The mother-of-one says if the family were to buy Charley the two ‘real hair’ wigs a year that she needs, it would cost a total of £3,600 – a sum they cannot afford.
Now Vicky has spoken of her concerns about the psychological impact on her as she starts a secondary school in September.
The Clinical Commissioning Group (CCG) in Lancashire told Vicky in a letter that it would not stump up the cash, saying it “defines exceptionality solely in clinical terms” and “personal, social or psychological factors will not be taken into consideration”.
Vicky, of Colne, Lancs., said: “The acrylic wigs the NHS provide make her itch and move, and really irritate Charley’s skin.
“I’m primarily concerned because she is going to high school this time and I want her to feel as comfortable as possible.”

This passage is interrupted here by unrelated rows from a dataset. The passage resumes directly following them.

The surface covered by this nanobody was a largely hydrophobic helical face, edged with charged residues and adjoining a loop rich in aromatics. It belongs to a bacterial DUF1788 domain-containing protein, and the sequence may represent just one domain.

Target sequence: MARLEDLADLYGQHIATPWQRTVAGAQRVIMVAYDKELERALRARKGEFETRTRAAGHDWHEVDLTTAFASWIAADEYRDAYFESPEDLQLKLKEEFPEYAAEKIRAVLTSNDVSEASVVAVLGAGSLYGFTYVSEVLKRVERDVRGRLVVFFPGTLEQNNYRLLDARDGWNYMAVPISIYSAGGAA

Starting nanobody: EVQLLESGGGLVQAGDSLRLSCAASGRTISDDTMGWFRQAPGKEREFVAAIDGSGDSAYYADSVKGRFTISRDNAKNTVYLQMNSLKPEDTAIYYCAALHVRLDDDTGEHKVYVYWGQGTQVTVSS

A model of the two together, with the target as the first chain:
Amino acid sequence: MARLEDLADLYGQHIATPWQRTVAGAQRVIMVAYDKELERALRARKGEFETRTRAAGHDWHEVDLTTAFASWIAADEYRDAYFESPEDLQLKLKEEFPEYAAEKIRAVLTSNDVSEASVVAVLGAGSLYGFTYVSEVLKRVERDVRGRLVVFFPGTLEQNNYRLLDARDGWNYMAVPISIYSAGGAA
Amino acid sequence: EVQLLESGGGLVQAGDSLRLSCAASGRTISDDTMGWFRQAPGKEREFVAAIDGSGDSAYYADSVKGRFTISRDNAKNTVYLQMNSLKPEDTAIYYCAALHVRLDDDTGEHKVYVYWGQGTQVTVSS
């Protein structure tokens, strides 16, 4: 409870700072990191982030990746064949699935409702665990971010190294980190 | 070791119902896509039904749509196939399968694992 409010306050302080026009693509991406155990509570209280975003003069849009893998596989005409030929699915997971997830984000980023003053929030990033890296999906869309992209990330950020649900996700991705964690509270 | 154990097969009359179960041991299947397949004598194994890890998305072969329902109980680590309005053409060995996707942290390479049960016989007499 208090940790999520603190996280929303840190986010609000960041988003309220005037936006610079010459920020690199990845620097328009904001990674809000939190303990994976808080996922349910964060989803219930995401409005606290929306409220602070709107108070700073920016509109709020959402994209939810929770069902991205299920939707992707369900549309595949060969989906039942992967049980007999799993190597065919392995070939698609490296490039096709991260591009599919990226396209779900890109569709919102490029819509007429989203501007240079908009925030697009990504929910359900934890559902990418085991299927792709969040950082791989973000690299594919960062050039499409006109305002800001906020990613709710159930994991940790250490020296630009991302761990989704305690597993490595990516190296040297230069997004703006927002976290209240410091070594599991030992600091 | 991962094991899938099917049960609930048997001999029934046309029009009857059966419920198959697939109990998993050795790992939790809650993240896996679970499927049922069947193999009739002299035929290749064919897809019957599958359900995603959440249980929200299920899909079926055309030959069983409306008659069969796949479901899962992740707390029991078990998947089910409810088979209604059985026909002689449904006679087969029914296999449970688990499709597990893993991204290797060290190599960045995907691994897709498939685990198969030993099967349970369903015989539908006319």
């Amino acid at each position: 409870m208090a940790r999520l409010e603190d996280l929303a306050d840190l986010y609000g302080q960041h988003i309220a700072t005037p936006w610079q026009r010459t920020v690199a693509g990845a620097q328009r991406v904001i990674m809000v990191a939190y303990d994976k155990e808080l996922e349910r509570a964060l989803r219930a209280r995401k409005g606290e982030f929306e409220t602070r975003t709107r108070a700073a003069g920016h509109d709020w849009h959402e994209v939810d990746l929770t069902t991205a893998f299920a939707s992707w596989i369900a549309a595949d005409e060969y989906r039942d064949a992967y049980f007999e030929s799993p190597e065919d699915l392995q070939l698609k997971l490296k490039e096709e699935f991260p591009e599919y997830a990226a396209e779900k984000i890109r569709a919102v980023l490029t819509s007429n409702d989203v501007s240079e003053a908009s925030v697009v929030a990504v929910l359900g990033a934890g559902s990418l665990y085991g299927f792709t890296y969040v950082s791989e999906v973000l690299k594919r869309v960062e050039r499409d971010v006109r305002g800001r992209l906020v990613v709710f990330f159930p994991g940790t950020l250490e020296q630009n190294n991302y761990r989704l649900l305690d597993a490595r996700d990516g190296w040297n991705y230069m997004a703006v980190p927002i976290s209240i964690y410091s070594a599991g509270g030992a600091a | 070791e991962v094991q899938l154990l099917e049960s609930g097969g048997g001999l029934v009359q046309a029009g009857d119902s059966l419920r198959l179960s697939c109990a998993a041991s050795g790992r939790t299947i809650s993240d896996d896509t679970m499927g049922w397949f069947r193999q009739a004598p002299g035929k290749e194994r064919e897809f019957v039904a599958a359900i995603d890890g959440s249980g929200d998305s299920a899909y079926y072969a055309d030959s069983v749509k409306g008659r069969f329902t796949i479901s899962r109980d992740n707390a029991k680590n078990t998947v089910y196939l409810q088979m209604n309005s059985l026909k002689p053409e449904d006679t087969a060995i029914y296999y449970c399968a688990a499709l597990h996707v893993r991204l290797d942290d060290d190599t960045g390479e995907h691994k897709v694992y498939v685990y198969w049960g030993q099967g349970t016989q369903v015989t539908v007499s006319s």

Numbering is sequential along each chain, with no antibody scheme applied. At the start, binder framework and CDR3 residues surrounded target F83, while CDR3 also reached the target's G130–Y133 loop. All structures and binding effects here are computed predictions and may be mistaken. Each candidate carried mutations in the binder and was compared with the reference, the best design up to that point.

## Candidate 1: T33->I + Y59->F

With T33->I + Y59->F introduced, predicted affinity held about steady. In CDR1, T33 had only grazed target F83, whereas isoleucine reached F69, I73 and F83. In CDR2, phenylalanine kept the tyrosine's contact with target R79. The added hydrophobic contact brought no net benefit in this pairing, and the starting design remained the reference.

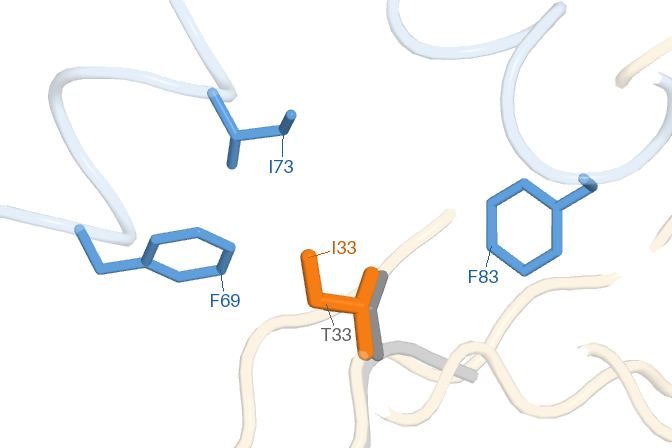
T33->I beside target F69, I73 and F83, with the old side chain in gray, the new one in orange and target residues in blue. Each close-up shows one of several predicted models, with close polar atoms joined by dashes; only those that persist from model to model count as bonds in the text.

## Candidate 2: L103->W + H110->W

Vicky said the real hair wigs could be styled and look more natural than the plastic ones – so Charley’s hair would not stand out.
Speaking about her daughter’s condition, Vicky said: “Charley has suffered from alopecia since she was five-years-old.
“She started wearing wigs about two years ago, and a charity called the Little Princess Trust paid for the natural wigs for us at first – which was great.
“Sadly, now that Charley is 11 we have to buy our own, but a natural hair wig costs £1,800.
“And Charley needs two wigs a year – so it’s obviously a lot of money.”
A spokesman for the CCG said: “Patients who need to, can access the NHS service from East Lancashire Hospitals Trust where they can choose between acrylic and human hair, bespoke wigs.
“Unfortunately there will be occasions when individuals wish to obtain a more expensive option that isn’t available on the NHS.
“While we empathise with anyone in this situation, we believe that the NHS service is a suitable option and as such we cannot fund more expensive options available elsewhere.
“The policy for individual funding requests does not take into account personal, social or psychological factors as the decision has to be based on clinical need and clinical priority.”